The European Central Bank has issued a fresh warning that inflation in the eurozone may rise again, even as recent data suggests a period of relative stability in consumer prices.
In its latest communication, the central bank emphasized that underlying risks remain firmly in place, particularly from so-called “second-round effects,” where initial price increases begin to feed into wages and, in turn, drive further inflation. Officials cautioned that these dynamics could push inflation above expectations if left unchecked.
While recent months have offered some relief from the sharp price spikes seen earlier, policymakers are increasingly focused on the evolving behavior of wages across the bloc. Rising pay demands, especially in sectors facing labor shortages, are being closely monitored as a potential catalyst for renewed inflationary momentum.
“Even as headline figures appear more stable, we cannot ignore the building pressures beneath the surface,” a senior eurozone official noted. “Wage growth is picking up, and if businesses pass these higher costs onto consumers, inflation could accelerate again.”
The ECB’s concern centers on the risk that inflation becomes more entrenched in the economy. Once businesses and households begin to expect higher prices as the norm, those expectations can become self-fulfilling, complicating efforts to bring inflation back under control.
This phenomenon, often referred to as a wage-price spiral, has historically posed significant challenges for central banks. The ECB is determined to avoid such a scenario, particularly at a time when the eurozone economy remains uneven in its recovery.
Officials reiterated that they stand ready to act swiftly if signs emerge that inflationary pressures are broadening. The central bank has a range of tools at its disposal, including interest rate adjustments and balance sheet measures, and has signaled a willingness to deploy them if necessary.
“Our commitment to price stability is unwavering,” the ECB said in its statement. “We will not hesitate to respond decisively should inflation risks intensify.”
Market participants are now recalibrating their expectations, with increased attention on upcoming wage data and corporate pricing behavior. Analysts suggest that the trajectory of inflation in the coming months will depend heavily on how businesses respond to rising labor costs.
At the same time, uncertainty continues to cloud the broader economic outlook. Factors such as geopolitical tensions, energy market volatility, and supply chain adjustments remain potential sources of disruption, each capable of influencing inflation in unpredictable ways.
Economists warn that while the worst of the inflation surge may be behind, the path back to sustained price stability is unlikely to be smooth. “We are entering a more complex phase,” one analyst observed. “Inflation is no longer being driven solely by external shocks, but increasingly by domestic dynamics.”

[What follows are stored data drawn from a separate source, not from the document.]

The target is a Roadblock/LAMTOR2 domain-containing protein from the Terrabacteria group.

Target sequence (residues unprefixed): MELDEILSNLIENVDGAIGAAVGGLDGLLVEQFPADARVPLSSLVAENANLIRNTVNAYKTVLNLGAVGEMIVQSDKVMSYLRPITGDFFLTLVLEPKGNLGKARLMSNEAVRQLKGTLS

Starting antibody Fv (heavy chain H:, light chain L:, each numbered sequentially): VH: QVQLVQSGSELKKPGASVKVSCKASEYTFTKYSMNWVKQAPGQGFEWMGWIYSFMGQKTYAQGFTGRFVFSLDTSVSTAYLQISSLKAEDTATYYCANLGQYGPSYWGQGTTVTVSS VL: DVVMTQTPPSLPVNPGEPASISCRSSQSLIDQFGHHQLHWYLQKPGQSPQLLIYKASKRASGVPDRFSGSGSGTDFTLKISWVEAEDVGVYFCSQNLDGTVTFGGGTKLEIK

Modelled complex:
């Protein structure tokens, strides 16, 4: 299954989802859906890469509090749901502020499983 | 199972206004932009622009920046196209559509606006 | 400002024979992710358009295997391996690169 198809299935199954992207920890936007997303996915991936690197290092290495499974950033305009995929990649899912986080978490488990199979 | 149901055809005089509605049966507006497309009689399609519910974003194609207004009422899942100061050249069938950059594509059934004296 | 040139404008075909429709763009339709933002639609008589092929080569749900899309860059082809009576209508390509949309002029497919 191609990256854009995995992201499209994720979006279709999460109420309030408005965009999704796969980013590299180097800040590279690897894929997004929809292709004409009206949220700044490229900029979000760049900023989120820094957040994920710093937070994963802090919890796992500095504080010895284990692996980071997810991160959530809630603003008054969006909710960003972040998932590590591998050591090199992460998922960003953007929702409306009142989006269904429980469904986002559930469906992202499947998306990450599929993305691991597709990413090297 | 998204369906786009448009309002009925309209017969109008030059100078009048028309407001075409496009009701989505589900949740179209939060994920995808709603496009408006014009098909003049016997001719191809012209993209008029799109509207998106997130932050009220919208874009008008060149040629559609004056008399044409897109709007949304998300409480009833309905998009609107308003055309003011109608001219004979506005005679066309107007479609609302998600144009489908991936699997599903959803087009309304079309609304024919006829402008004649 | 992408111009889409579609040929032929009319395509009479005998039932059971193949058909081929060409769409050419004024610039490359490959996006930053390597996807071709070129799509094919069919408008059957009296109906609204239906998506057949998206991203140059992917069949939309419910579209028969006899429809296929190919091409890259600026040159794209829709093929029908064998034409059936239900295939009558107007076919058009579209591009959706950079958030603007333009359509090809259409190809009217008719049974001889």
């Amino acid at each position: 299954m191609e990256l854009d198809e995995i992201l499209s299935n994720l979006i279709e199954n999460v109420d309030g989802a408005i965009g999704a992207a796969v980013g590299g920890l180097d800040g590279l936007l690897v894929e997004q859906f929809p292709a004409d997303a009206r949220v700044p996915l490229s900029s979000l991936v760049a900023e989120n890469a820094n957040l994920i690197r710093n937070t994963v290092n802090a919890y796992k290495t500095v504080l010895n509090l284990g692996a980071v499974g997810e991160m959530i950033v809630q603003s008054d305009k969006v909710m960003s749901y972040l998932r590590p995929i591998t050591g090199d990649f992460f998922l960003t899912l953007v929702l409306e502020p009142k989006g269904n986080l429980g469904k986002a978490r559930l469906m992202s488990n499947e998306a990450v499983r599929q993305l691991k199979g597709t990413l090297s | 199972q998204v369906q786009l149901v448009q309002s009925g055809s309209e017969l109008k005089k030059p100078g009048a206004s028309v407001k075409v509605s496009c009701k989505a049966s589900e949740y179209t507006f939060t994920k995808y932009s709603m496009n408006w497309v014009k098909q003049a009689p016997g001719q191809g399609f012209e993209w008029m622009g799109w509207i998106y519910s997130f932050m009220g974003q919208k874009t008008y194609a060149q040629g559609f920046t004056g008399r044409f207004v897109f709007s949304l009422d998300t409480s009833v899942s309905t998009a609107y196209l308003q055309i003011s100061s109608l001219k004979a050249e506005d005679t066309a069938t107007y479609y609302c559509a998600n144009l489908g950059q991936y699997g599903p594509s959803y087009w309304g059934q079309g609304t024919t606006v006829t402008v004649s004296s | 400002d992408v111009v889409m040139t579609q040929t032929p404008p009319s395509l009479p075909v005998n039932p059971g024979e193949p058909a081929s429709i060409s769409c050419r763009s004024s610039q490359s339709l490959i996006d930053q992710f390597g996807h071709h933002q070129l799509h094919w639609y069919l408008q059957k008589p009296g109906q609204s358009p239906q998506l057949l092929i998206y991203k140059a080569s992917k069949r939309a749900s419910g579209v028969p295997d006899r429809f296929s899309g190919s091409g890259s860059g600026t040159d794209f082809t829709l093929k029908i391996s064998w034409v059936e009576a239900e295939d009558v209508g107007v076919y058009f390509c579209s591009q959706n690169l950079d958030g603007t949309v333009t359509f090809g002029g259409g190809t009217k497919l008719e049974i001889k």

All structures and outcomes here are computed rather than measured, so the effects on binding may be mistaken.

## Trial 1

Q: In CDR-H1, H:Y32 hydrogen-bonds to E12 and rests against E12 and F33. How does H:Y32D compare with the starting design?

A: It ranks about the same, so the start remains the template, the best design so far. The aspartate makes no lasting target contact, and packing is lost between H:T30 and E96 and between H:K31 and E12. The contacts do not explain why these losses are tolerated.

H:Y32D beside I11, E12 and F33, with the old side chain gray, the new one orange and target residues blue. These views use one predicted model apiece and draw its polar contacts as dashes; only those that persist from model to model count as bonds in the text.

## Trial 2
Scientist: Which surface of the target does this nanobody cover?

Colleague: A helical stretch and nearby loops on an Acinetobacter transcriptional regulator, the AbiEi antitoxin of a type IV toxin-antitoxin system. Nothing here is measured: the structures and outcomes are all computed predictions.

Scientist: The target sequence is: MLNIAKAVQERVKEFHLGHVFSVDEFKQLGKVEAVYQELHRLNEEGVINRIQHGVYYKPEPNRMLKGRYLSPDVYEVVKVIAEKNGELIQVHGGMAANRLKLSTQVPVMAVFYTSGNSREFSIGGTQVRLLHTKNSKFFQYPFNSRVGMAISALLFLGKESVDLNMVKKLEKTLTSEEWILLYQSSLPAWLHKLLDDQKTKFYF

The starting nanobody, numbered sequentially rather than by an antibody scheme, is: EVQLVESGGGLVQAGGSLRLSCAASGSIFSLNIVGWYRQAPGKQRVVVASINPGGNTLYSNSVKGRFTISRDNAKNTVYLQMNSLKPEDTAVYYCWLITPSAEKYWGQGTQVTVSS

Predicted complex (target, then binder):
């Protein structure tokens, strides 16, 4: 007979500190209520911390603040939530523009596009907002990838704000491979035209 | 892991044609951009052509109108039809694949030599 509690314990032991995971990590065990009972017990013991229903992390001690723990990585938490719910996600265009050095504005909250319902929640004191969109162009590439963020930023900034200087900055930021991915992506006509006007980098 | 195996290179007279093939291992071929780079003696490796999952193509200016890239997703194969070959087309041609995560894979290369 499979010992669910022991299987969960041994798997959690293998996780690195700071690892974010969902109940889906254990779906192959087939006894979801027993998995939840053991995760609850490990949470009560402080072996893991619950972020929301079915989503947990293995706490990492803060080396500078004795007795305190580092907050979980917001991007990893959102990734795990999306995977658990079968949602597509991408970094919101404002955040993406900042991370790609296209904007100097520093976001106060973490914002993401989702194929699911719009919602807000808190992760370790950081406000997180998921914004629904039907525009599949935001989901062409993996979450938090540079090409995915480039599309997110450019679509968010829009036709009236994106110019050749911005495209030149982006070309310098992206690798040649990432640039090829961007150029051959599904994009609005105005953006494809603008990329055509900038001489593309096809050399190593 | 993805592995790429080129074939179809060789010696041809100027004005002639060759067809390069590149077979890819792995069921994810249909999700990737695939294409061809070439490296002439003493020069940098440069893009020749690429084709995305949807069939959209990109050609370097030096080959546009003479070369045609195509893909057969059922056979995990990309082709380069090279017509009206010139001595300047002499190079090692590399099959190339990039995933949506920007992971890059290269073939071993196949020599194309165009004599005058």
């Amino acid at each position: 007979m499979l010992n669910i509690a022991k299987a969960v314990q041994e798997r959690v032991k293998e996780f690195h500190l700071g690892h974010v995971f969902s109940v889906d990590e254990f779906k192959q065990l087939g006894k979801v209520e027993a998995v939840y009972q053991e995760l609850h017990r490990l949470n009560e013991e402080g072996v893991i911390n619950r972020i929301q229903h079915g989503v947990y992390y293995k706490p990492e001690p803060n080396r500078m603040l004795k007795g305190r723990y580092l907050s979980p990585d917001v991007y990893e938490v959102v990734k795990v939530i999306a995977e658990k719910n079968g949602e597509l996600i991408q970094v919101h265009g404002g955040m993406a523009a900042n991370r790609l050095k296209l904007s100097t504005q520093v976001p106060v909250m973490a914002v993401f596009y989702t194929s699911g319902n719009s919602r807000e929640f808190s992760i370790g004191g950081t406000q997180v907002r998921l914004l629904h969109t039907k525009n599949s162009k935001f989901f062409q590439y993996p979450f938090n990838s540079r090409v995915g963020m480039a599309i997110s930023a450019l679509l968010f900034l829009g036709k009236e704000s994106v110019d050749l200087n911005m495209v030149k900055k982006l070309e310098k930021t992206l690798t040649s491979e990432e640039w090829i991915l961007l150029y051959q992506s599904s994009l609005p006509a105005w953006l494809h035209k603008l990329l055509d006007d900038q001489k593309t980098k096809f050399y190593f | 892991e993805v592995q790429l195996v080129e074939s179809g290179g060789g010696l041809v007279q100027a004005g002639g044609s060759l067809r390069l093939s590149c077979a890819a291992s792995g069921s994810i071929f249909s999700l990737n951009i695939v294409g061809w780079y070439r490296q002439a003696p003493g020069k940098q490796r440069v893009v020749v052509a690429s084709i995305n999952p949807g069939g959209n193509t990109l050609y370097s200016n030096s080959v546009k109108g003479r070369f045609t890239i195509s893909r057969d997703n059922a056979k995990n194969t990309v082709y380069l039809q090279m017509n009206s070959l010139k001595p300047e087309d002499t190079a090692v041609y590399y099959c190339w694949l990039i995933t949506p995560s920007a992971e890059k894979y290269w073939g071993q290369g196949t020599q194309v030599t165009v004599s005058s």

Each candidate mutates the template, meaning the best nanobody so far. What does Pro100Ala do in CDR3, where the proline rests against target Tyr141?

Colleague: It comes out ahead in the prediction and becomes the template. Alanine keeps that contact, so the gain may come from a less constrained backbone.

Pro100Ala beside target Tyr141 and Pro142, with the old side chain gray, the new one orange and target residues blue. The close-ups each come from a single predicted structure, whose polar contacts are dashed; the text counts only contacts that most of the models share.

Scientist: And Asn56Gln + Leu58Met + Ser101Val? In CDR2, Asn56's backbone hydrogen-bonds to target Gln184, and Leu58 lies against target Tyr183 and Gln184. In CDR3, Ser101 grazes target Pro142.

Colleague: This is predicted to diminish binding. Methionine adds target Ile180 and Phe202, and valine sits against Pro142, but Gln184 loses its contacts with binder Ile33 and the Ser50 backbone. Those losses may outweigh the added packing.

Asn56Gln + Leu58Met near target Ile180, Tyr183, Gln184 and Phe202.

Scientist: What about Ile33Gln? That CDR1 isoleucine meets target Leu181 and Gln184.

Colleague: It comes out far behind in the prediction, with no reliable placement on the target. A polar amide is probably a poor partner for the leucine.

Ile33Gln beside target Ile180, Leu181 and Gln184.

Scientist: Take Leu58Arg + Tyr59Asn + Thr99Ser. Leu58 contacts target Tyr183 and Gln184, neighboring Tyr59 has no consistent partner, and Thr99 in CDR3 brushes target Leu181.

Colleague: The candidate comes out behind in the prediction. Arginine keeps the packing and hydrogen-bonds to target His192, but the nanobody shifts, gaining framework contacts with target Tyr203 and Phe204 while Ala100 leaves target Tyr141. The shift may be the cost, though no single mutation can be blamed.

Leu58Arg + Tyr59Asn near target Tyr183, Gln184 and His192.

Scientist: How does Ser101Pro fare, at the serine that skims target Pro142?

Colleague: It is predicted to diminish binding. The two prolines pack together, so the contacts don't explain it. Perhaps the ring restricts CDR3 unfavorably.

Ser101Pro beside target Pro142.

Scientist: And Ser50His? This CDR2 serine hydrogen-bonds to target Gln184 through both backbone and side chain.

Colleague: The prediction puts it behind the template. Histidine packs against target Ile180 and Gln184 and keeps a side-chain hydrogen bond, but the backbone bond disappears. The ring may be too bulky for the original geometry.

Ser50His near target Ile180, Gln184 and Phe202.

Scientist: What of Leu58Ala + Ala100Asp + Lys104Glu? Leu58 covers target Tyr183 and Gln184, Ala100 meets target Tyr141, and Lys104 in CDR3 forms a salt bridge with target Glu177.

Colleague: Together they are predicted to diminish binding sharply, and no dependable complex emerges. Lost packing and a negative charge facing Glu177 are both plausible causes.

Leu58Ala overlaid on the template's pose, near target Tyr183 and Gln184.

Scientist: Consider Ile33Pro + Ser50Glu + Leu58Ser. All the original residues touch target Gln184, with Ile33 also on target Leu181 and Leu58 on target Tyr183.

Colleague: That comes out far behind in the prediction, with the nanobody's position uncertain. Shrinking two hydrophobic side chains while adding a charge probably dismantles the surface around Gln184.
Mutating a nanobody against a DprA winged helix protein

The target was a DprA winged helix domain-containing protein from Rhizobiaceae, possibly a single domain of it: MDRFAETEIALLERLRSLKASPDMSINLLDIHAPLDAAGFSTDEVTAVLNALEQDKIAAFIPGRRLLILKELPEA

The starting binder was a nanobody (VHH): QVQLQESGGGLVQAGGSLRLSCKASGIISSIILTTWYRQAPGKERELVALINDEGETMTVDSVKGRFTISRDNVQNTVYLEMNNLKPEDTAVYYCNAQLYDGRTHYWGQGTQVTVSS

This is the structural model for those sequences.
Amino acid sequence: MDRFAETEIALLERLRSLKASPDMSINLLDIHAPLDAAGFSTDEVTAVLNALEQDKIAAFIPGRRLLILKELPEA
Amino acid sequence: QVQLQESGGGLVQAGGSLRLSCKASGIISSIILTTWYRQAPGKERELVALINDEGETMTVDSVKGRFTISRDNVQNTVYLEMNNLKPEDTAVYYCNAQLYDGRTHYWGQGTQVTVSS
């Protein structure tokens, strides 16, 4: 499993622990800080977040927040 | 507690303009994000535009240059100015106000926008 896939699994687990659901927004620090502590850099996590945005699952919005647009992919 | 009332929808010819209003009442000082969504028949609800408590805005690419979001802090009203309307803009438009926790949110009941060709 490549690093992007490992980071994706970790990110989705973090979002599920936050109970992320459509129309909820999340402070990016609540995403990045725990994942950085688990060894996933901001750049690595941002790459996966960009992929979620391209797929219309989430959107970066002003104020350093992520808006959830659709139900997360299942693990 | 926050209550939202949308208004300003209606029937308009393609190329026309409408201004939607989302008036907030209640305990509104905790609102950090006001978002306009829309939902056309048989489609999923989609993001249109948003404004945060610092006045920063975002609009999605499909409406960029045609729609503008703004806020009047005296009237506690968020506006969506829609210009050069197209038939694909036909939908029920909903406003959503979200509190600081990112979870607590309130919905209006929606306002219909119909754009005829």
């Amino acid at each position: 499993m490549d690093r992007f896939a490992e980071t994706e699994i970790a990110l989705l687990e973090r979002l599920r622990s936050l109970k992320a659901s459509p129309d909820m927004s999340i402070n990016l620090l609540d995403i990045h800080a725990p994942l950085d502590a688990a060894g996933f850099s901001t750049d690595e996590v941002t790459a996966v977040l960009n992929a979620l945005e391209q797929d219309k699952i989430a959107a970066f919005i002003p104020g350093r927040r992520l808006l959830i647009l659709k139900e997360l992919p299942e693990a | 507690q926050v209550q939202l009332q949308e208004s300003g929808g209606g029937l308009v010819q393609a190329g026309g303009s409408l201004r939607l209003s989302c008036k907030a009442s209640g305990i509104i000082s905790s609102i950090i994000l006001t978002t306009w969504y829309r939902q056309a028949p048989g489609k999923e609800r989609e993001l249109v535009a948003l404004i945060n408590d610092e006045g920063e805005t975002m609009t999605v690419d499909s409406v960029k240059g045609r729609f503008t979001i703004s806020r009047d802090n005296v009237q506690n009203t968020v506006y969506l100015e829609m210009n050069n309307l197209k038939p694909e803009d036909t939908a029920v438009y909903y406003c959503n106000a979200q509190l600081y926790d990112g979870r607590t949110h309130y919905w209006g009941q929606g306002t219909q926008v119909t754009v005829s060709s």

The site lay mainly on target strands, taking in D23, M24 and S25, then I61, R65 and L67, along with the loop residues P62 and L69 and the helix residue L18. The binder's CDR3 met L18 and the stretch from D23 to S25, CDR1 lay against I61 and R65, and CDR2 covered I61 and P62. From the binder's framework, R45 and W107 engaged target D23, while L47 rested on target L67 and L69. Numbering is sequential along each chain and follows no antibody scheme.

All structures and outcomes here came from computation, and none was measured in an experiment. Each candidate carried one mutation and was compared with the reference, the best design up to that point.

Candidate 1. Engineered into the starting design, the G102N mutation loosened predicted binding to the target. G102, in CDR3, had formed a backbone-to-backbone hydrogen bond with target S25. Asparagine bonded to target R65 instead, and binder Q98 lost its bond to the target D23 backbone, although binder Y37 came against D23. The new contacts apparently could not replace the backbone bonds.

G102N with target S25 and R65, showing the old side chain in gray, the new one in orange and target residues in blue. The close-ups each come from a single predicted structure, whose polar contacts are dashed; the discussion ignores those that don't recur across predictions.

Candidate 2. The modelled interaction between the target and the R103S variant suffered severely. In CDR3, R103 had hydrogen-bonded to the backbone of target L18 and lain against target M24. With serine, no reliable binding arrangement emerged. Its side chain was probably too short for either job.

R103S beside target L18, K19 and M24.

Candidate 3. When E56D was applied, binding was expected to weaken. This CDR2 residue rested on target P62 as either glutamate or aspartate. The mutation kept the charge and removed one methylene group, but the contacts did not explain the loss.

For households and businesses alike, the prospect of renewed inflation adds another layer of caution. Consumers, already sensitive to the cost of living, may face continued pressure if prices begin to climb again. Meanwhile, companies must navigate the delicate balance between absorbing higher costs and maintaining competitiveness.
The ECB’s message is clear: the fight against inflation is not over. Even in a period of apparent calm, the central bank remains alert to the risk that price pressures could re-emerge—and prepared to act quickly to prevent them from taking hold once more.